Operating Code for Standing Committee on Documents of Governance

 

 

General Duties

  1. The Documents of Governance Committee is a standing committee of the Academy appointed to conform to the provisions set forth in the By-Laws, Article IX, Section 5(c).
  2. The Committee shall consist of three Fellows.
  3. The Chair is the immediate Past-President (i.e. the year following the term as Past-President). The two other Committee members are appointed by the President.
  4. The Articles of Incorporation may be amended only by mail or electronic vote of Active Fellows following the submission of the proposed amendment in writing at least 30 days prior to the Annual Meeting to Active Fellows and subsequent discussion at the Annual Meeting.
  5. The By-Laws of the Constitution may be amended by vote at the Annual Meeting following submission of the proposal to the membership in writing 30 days in advance of the meeting or by email vote following the discussion of the proposed change at the Annual Meeting.
  6. The two primary duties of this Committee relate to issues involving amendments and changes to the Articles of Incorporation and the By-Laws.

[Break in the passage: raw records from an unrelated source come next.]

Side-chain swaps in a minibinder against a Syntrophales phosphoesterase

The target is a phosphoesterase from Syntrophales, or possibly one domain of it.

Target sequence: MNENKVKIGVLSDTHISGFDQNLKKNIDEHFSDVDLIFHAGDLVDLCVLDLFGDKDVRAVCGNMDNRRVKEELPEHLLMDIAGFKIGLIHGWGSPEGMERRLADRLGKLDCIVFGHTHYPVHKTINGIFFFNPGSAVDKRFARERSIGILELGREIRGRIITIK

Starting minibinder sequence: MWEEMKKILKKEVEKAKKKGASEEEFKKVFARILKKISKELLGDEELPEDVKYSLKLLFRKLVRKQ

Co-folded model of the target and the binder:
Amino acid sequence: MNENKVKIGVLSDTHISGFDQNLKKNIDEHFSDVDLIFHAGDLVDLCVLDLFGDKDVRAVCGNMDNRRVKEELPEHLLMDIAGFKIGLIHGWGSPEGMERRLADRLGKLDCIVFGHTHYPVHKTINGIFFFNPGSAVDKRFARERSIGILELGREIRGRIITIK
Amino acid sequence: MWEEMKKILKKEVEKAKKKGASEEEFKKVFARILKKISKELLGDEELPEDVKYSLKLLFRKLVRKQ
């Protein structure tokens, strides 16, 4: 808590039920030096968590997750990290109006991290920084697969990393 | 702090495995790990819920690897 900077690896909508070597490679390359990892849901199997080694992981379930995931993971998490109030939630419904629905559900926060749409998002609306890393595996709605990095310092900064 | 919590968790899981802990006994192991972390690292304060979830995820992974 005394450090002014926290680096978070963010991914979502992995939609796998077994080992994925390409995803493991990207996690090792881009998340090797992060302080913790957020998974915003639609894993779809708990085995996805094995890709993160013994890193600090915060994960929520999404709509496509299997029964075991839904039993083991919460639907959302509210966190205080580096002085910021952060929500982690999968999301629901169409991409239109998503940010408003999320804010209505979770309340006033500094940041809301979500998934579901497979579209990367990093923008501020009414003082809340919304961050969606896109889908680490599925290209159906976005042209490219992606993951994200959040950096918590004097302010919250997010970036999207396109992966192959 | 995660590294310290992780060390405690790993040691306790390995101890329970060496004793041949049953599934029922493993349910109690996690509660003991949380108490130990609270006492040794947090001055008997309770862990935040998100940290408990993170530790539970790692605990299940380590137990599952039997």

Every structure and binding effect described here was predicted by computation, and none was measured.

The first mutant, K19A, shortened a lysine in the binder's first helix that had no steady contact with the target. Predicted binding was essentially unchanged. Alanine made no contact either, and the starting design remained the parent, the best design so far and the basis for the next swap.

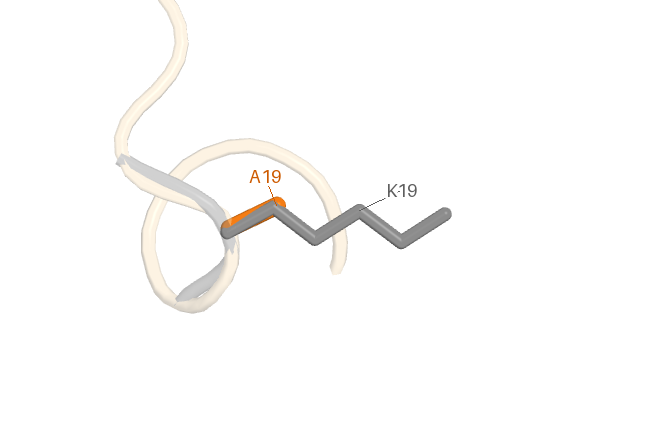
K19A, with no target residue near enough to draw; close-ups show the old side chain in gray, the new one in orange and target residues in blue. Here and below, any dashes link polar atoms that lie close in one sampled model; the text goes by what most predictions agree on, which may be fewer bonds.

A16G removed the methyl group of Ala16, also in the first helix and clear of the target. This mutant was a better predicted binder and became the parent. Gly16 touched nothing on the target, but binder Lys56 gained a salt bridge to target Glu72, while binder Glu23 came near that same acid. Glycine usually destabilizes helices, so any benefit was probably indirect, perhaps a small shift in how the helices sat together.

    1. Articles of Incorporation

      1. To frame amendments to the Articles of Incorporation and the reasons for the amendments which provide for changes that are initiated by the Executive Committee or by the membership at the Annual Meeting.
      2. To propose needed changes in the wording of the Articles of Incorporation which will clarify the meaning or content, and process them as specified in 3, 4, and 5 below.
      3. To arrange for the proposal to be emailed to all Active Fellows at least 30 days prior to the next Annual Meeting.
      4. To present the proposed amendments to the membership at the Annual Meeting for discussion.
      5. To arrange for an email vote following the Annual Meeting. The Articles of Incorporation may only be amended by email vote (By-Laws Article XIII, Section 2)
    2. By-Laws

      1. To study the By-Laws relative to the developing functions of the Academy and, accordingly, to propose consideration of needed revisions to the President. In addition, the committee reviews recommended revisions proposed by the Executive Committee and makes a final decision on changes and course of action.
      2. To frame amendments to the By-Laws and the reasons for the amendments when proposed changes are initiated and discussed at the Annual Meeting, and to arrange for an email vote (if required) on the proposed amendments following the Annual Meeting, in accordance with By-Laws Article XIII, Section 2.
      3. To frame amendments to the By-Laws and the reasons for the amendments with actions taken by the Executive Committee and to arrange for the proposal to be emailed to all Active Fellows at least 30 days prior to the Annual Meeting. To present the proposed amendment to the membership at the Annual Meeting for final action. Members not in attendance may register their votes by proxy (By-Laws Article XIII, Section 2).
      4. To propose needed changes in the wording of the By-Laws which will clarify the meaning or intent, and process them according to 2 or 3, above.
  7. The Committee should cooperate with the Business Manager in preparing copies of the By-Laws to include all adopted changes.
  8. The Committee Chair will prepare at least 30 days prior to the Annual Meeting a report of the year’s work of the Committee and include in the annual report any recommendations for needed changes in the Committee’s operating code.
  9. Following the Annual Meeting, the Chair shall turn over to the incoming Chair those contents of the Committee’s files that are judged to be helpful to the work of the new Committee.